Aim of the exercise: Please find every line in the entries below that contains the string "formed", and copy it.

Stored entries
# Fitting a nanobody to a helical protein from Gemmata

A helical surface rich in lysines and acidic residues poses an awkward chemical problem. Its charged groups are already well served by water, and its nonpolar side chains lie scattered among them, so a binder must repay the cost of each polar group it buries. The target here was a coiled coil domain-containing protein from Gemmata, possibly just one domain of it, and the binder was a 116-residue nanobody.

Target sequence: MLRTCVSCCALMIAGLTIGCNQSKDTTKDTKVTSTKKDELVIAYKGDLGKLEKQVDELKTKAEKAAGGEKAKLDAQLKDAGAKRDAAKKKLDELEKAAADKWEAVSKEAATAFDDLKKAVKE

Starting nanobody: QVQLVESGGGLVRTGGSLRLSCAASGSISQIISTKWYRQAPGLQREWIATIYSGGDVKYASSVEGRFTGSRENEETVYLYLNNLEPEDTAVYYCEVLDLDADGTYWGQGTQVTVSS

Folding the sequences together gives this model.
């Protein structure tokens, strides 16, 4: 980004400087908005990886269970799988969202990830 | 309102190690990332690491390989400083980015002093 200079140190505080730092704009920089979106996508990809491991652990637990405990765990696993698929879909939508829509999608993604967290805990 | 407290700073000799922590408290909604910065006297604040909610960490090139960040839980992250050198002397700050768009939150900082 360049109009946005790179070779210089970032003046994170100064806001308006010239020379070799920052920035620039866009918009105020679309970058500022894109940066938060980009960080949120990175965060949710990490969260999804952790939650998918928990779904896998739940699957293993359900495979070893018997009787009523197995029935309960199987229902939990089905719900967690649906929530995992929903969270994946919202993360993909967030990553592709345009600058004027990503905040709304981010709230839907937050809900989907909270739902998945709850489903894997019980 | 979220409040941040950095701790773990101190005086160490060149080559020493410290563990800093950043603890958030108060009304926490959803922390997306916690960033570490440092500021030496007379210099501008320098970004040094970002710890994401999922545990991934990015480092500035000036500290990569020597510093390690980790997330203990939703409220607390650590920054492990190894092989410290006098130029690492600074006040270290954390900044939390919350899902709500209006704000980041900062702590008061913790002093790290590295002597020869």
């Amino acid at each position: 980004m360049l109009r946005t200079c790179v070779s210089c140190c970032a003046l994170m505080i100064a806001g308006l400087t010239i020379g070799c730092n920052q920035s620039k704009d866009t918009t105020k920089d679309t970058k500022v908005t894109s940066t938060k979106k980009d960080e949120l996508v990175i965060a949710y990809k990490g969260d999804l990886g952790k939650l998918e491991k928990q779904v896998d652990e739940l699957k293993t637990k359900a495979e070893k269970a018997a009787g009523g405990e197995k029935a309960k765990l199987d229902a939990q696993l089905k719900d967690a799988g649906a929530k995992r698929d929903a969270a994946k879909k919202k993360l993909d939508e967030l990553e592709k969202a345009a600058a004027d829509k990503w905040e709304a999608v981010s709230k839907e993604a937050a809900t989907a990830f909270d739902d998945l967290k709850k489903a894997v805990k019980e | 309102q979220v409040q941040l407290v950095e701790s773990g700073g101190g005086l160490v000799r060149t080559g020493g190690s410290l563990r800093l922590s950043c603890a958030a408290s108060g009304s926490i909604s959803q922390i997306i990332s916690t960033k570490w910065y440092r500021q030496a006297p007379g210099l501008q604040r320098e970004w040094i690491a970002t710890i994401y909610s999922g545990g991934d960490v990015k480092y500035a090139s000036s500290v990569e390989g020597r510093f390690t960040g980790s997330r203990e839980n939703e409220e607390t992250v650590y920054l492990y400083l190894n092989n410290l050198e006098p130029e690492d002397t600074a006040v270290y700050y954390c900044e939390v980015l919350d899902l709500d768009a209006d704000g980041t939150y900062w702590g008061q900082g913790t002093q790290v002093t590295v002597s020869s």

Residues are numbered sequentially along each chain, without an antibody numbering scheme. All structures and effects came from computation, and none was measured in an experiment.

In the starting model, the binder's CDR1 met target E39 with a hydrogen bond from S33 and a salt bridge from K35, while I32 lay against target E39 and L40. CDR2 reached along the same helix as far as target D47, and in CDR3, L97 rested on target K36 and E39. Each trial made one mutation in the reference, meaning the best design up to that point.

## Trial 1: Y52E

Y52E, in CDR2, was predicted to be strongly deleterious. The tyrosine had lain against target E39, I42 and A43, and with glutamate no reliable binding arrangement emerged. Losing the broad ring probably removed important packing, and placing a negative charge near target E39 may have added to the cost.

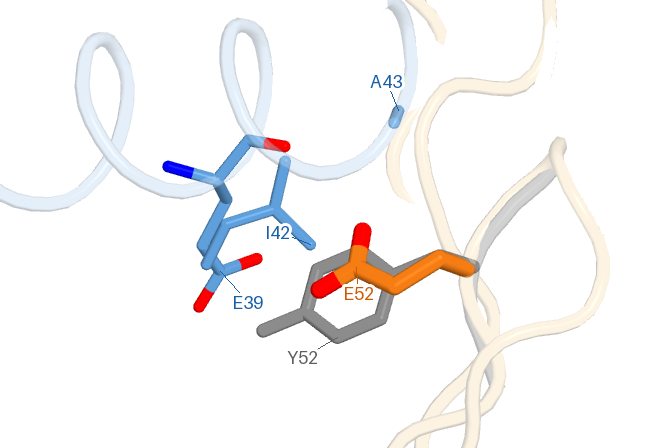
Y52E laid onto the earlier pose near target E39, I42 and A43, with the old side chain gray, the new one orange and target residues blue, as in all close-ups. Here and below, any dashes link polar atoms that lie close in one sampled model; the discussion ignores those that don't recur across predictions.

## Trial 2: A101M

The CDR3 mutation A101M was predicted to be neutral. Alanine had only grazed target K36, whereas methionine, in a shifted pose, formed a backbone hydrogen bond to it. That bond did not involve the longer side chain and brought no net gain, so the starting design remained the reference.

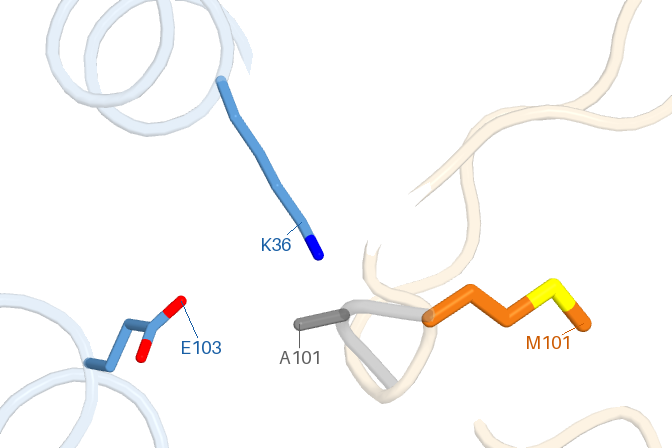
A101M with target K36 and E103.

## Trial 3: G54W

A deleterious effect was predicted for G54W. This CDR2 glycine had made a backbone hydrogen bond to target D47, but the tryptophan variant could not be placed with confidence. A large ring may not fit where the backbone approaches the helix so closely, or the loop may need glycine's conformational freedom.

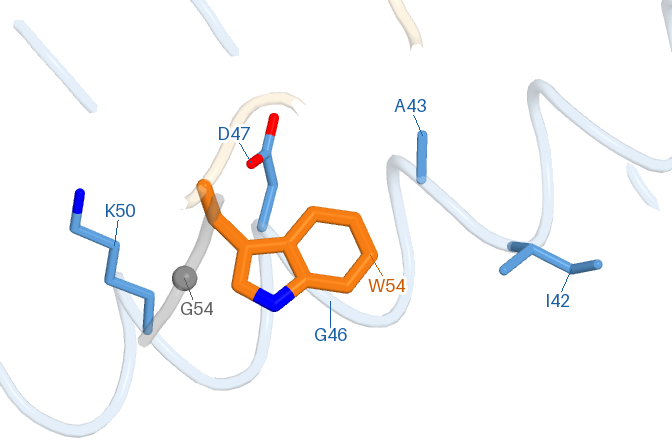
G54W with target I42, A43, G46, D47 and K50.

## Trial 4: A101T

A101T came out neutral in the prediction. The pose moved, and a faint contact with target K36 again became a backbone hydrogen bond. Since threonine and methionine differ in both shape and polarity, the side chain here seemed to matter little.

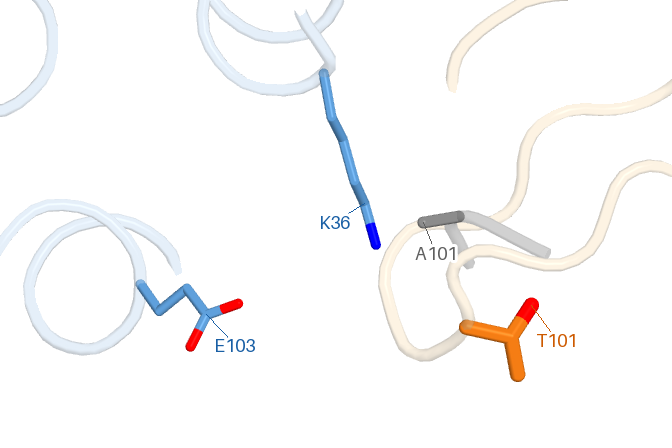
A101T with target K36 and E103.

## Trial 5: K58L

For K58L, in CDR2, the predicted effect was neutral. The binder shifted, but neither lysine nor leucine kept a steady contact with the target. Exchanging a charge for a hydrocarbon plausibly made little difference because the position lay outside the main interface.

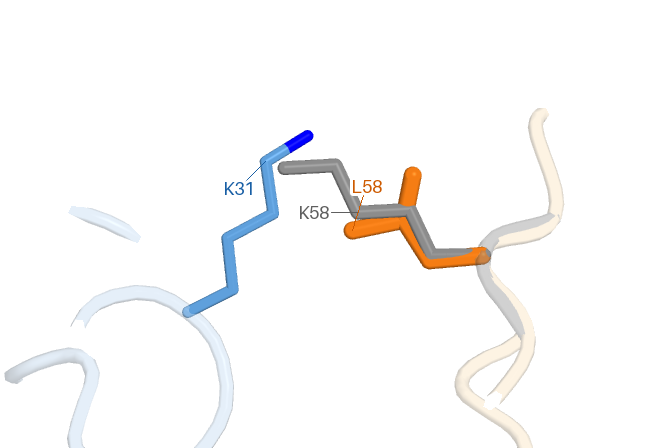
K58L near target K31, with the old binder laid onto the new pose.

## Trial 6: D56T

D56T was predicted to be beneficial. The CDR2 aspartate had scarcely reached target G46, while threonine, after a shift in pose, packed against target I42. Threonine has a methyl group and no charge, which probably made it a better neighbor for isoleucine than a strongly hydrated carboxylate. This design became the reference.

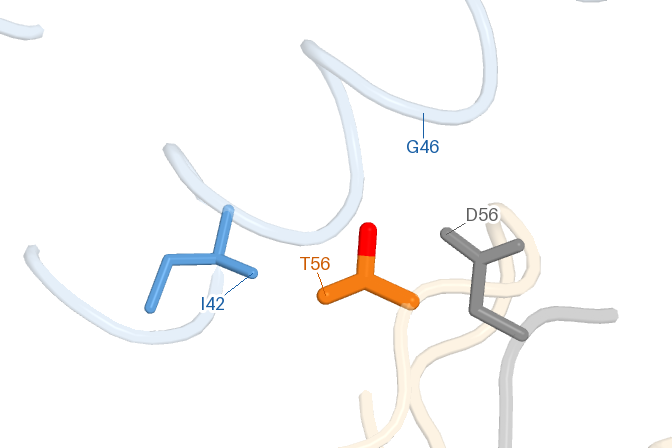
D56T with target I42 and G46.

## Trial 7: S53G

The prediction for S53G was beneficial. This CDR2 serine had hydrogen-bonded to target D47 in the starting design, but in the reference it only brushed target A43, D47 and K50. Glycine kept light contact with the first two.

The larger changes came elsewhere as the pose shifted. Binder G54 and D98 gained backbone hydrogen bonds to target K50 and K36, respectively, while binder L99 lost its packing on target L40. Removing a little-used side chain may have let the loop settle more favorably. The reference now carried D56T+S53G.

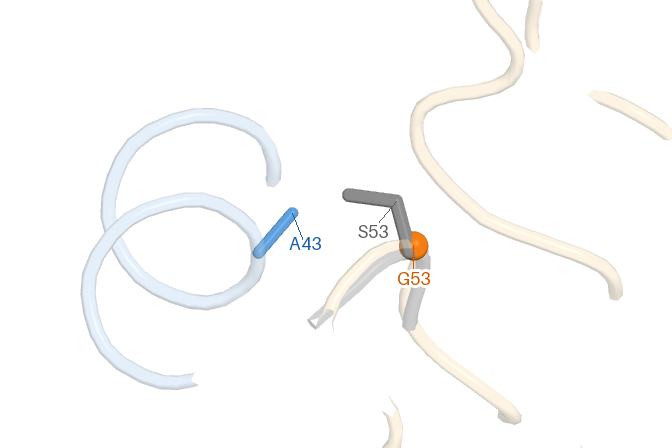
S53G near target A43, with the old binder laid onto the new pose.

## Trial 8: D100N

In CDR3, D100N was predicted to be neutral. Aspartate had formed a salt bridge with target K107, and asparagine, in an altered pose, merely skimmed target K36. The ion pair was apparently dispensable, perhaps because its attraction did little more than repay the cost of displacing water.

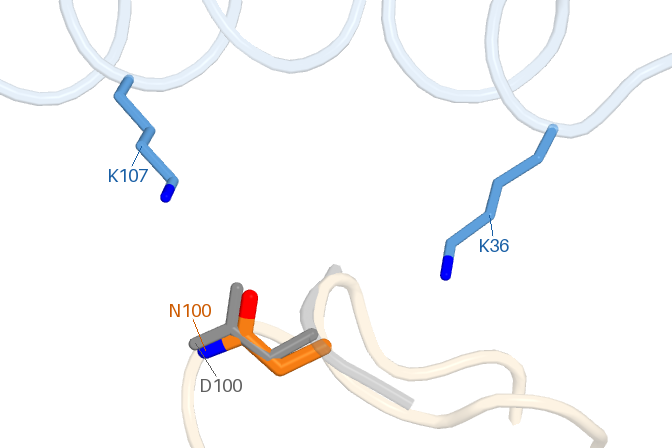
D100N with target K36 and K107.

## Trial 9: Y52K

Final answer:
The CDR3 mutation A101M was predicted to be neutral. Alanine had only grazed target K36, whereas methionine, in a shifted pose, formed a backbone hydrogen bond to it. That bond did not involve the longer side chain and brought no net gain, so the starting design remained the reference.
In CDR3, D100N was predicted to be neutral. Aspartate had formed a salt bridge with target K107, and asparagine, in an altered pose, merely skimmed target K36. The ion pair was apparently dispensable, perhaps because its attraction did little more than repay the cost of displacing water.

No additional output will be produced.